Items from a data source
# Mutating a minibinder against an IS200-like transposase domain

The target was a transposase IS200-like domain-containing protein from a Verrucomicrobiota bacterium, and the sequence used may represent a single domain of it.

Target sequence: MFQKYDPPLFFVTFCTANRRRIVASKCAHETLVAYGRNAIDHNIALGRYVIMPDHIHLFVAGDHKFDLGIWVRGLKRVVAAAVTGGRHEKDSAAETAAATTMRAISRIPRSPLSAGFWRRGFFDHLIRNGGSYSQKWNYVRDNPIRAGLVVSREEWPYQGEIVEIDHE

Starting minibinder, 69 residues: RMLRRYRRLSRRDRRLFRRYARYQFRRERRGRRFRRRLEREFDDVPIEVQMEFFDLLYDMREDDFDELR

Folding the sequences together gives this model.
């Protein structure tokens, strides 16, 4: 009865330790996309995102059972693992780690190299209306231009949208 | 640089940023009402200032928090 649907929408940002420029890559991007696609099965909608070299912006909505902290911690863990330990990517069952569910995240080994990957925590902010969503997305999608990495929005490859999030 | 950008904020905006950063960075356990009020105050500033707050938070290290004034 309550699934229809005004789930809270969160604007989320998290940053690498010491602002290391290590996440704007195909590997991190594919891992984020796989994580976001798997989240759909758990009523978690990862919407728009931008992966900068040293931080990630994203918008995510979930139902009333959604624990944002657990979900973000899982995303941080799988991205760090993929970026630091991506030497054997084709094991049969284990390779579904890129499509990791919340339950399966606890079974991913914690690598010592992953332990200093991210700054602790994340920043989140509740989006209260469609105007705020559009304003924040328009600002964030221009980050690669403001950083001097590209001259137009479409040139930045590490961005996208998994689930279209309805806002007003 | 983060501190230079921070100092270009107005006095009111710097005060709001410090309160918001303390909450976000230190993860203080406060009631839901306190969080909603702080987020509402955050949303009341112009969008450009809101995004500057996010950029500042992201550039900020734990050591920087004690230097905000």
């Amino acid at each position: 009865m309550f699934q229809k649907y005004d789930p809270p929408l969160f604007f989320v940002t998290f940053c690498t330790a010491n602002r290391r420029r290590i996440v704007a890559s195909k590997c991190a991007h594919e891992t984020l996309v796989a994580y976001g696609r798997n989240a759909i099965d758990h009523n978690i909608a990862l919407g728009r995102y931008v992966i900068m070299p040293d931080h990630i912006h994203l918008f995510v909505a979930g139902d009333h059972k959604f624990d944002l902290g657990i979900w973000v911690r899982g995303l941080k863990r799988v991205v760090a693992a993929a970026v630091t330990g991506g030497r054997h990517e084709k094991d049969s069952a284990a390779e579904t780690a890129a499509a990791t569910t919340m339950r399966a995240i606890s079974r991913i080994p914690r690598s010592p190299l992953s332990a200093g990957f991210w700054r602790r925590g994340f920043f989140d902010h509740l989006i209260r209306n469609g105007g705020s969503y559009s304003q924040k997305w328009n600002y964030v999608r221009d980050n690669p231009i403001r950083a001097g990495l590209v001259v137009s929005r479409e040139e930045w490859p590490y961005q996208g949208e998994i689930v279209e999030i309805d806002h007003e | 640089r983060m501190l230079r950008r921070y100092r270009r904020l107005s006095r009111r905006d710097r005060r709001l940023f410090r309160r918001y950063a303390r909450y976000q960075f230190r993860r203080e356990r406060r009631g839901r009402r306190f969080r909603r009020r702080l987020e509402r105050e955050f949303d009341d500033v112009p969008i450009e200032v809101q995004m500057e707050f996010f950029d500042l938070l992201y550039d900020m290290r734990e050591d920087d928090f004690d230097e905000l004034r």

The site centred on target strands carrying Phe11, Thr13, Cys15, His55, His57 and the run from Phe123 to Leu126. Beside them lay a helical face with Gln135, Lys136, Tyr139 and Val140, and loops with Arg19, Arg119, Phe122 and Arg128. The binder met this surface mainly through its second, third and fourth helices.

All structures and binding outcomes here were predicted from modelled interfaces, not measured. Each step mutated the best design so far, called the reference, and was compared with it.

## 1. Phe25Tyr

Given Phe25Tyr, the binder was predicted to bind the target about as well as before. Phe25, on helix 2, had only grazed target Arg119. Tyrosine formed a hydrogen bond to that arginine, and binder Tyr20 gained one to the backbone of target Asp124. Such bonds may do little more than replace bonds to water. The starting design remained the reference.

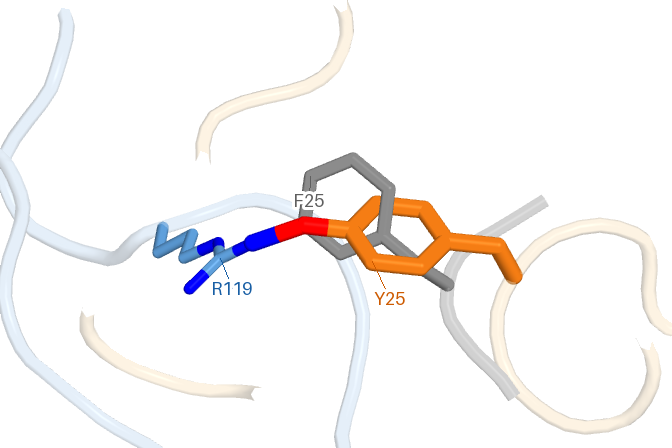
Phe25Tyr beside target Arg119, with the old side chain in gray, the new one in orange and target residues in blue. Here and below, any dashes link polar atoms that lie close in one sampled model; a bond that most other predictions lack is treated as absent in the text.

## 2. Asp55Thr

--

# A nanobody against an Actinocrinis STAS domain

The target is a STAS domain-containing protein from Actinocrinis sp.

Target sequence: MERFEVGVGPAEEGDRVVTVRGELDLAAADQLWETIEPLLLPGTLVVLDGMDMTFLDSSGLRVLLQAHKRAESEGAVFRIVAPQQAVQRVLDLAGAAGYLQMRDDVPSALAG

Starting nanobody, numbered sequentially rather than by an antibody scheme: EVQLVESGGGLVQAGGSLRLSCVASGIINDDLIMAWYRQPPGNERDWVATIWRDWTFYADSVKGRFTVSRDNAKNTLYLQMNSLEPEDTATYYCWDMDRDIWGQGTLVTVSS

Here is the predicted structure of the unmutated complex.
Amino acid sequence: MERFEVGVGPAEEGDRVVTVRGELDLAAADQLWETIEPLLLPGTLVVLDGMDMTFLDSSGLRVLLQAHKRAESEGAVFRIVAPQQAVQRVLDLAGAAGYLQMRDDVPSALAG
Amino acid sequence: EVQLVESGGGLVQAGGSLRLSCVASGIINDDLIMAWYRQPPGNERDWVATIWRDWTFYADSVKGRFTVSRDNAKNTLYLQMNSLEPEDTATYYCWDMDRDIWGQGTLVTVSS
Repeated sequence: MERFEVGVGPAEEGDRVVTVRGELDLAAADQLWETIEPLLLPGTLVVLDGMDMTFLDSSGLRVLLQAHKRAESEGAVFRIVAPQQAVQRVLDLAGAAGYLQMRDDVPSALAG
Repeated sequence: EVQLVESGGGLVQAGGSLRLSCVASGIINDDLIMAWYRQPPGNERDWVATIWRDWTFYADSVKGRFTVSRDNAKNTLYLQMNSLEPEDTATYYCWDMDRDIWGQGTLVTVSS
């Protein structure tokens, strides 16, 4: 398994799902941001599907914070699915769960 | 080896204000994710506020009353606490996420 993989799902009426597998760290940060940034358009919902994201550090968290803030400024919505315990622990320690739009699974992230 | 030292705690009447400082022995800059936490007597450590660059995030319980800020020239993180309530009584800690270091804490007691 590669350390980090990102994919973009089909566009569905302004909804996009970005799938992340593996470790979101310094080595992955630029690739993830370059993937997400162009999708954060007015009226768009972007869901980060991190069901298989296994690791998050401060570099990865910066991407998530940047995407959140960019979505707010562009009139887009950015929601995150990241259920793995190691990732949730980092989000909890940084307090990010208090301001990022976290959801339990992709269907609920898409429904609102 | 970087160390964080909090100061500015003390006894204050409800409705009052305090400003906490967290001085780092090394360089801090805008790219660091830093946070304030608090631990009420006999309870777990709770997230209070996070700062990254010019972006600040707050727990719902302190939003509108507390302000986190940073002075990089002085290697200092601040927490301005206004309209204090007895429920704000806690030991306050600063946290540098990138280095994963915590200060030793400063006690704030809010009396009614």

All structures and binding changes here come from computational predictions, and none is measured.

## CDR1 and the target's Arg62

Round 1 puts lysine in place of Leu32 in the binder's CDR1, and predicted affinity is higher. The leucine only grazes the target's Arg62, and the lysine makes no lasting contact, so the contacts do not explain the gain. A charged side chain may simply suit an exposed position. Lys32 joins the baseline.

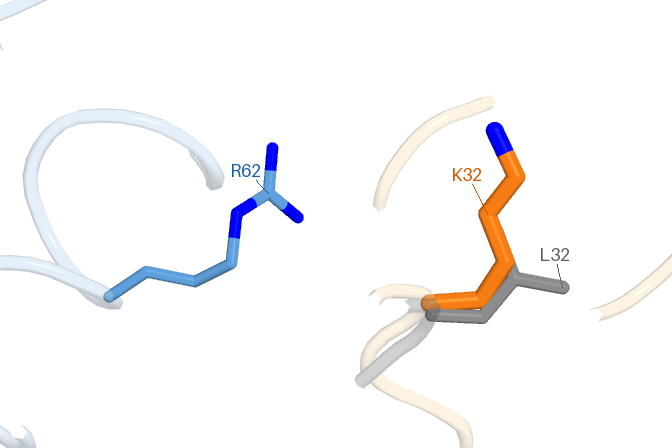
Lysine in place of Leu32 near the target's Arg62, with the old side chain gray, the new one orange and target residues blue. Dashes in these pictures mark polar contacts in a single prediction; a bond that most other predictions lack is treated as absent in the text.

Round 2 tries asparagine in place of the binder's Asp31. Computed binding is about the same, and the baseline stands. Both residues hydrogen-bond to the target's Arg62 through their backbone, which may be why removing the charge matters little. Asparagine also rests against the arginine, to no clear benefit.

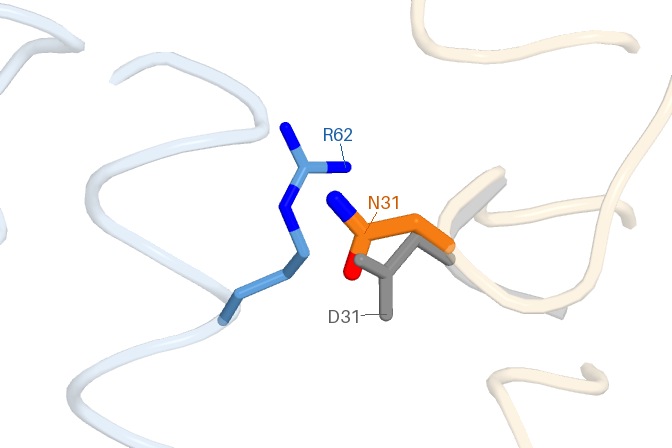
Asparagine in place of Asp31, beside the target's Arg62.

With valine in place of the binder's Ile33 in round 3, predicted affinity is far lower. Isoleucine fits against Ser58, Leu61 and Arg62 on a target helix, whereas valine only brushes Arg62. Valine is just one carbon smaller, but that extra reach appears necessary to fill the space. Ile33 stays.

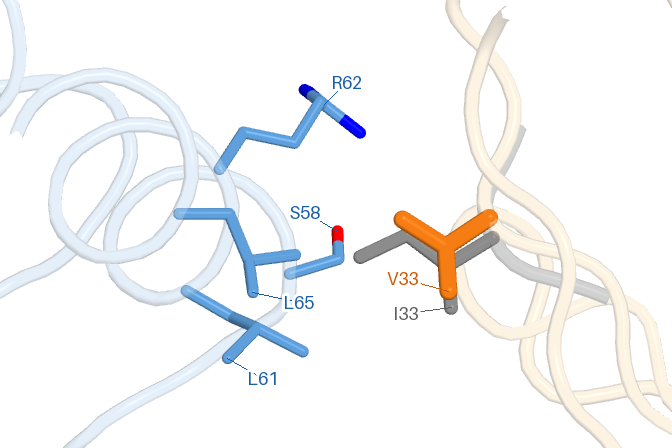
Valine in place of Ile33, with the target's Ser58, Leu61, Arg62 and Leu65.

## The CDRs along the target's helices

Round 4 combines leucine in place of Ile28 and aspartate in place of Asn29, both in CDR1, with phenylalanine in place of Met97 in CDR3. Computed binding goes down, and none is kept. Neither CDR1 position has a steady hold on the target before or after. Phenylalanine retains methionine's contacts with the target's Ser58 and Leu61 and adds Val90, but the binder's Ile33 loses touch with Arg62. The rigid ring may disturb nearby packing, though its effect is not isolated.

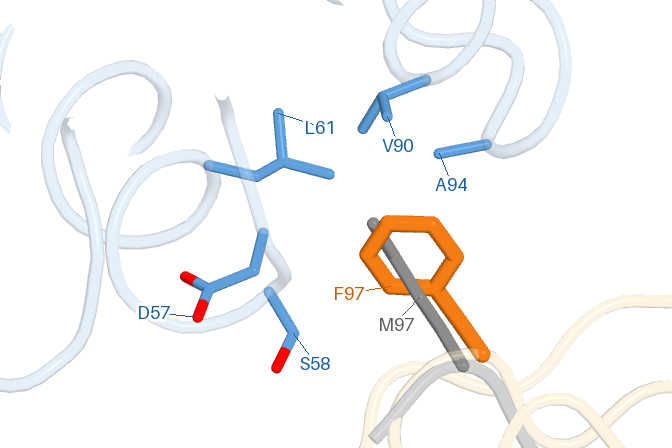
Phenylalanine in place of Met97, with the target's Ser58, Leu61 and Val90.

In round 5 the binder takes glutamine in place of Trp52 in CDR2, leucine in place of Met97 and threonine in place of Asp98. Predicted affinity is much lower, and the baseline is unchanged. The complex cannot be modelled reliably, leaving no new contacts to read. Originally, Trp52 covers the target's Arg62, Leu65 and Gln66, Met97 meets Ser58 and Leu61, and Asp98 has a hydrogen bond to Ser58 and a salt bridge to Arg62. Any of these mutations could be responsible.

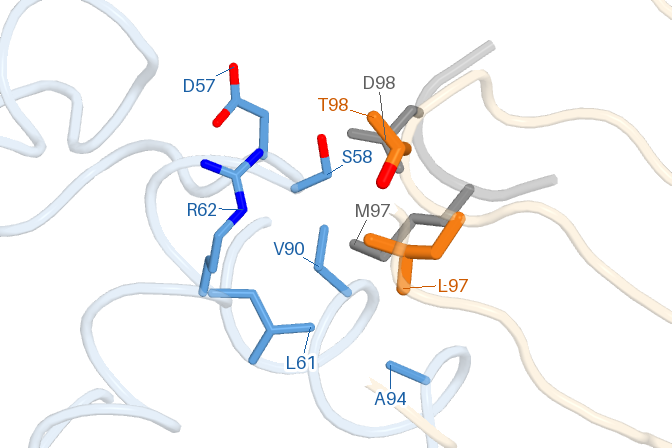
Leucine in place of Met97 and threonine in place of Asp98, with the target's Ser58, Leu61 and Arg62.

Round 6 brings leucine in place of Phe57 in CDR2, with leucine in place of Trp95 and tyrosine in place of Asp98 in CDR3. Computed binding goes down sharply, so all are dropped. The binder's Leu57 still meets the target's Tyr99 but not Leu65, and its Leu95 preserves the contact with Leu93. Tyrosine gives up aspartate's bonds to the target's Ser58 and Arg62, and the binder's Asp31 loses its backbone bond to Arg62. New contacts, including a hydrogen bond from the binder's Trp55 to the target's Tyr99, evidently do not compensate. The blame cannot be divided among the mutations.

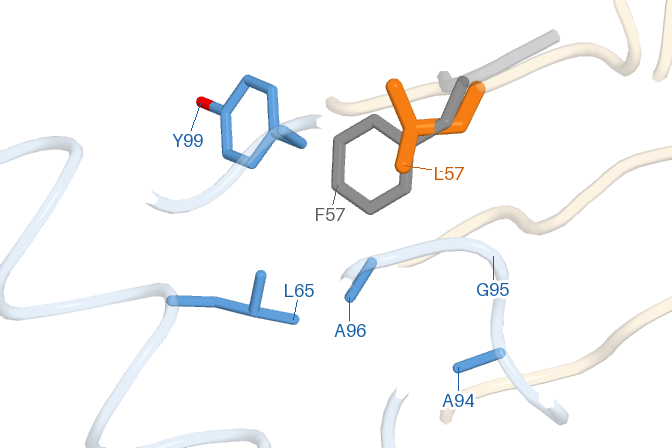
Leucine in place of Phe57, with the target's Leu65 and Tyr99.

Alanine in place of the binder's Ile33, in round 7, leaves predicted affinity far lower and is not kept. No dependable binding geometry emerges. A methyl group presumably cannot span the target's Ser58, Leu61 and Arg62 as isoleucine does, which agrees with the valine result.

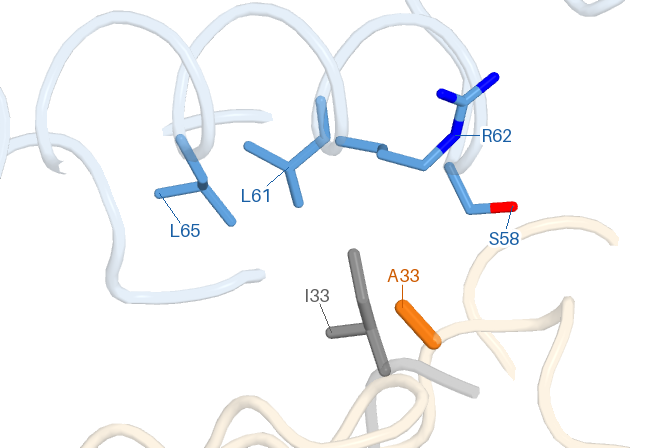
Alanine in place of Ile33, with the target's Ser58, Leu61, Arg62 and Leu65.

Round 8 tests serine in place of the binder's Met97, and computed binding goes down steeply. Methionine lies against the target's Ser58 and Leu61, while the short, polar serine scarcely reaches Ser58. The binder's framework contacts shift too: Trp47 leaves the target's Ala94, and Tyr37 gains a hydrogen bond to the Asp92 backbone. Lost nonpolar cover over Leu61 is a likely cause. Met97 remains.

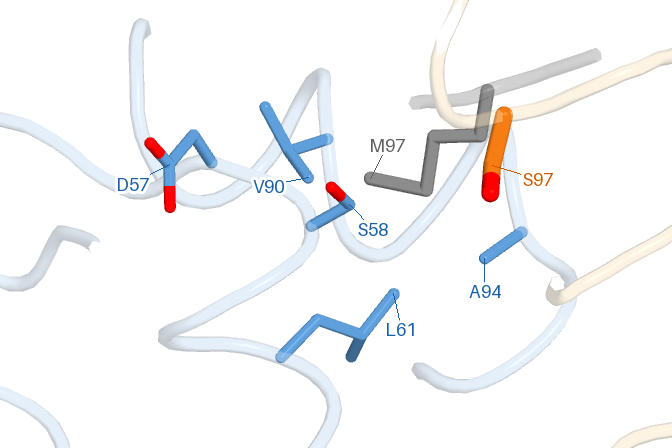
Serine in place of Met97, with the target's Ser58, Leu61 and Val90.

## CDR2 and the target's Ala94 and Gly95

---

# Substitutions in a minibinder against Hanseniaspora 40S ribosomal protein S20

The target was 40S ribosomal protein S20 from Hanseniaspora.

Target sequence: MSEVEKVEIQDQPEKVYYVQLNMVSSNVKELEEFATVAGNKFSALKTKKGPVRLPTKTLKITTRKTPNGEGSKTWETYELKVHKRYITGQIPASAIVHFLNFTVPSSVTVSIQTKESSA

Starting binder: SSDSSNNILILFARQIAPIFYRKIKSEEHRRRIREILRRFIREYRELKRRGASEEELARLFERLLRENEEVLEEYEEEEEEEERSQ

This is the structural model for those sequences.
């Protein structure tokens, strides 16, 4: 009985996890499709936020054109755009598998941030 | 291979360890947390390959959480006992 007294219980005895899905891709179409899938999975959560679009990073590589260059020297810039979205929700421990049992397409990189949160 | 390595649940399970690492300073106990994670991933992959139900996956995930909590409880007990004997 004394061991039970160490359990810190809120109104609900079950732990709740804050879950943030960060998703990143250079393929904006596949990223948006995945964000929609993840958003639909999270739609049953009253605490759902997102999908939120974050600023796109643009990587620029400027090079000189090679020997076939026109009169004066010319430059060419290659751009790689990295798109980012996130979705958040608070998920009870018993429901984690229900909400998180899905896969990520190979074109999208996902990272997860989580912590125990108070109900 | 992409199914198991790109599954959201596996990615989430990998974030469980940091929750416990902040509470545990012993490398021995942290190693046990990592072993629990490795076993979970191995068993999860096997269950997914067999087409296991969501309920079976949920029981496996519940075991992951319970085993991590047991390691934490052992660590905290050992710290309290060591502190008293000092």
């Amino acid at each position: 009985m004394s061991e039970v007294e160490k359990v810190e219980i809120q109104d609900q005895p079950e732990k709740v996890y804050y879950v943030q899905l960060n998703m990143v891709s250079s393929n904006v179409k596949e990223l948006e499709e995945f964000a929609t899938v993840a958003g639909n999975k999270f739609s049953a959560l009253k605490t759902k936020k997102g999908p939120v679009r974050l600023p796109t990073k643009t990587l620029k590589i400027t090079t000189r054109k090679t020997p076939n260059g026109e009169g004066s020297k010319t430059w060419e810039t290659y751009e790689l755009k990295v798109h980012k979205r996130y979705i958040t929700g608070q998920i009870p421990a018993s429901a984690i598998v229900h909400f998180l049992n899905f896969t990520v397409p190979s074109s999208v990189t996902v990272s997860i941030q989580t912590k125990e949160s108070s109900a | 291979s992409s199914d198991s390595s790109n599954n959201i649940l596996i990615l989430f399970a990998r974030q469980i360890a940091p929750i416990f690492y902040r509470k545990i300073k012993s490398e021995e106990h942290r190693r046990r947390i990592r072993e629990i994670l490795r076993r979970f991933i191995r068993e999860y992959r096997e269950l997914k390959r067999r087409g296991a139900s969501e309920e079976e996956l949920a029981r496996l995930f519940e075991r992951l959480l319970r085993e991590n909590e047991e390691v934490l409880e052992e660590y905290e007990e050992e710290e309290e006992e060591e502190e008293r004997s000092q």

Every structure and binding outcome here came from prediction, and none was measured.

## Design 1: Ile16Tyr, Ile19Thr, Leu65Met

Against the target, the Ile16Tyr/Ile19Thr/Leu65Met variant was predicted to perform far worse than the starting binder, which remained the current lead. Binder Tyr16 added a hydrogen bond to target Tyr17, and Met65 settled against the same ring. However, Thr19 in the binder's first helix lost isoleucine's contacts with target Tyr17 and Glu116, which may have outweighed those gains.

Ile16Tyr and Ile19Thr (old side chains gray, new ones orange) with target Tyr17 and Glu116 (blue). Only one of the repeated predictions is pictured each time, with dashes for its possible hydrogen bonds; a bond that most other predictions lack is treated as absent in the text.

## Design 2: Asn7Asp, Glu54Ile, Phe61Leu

What is expected:
Scan the records above for the string "containing", and copy every line where it turns up.

Response:
The target was a transposase IS200-like domain-containing protein from a Verrucomicrobiota bacterium, and the sequence used may represent a single domain of it.
The target is a STAS domain-containing protein from Actinocrinis sp.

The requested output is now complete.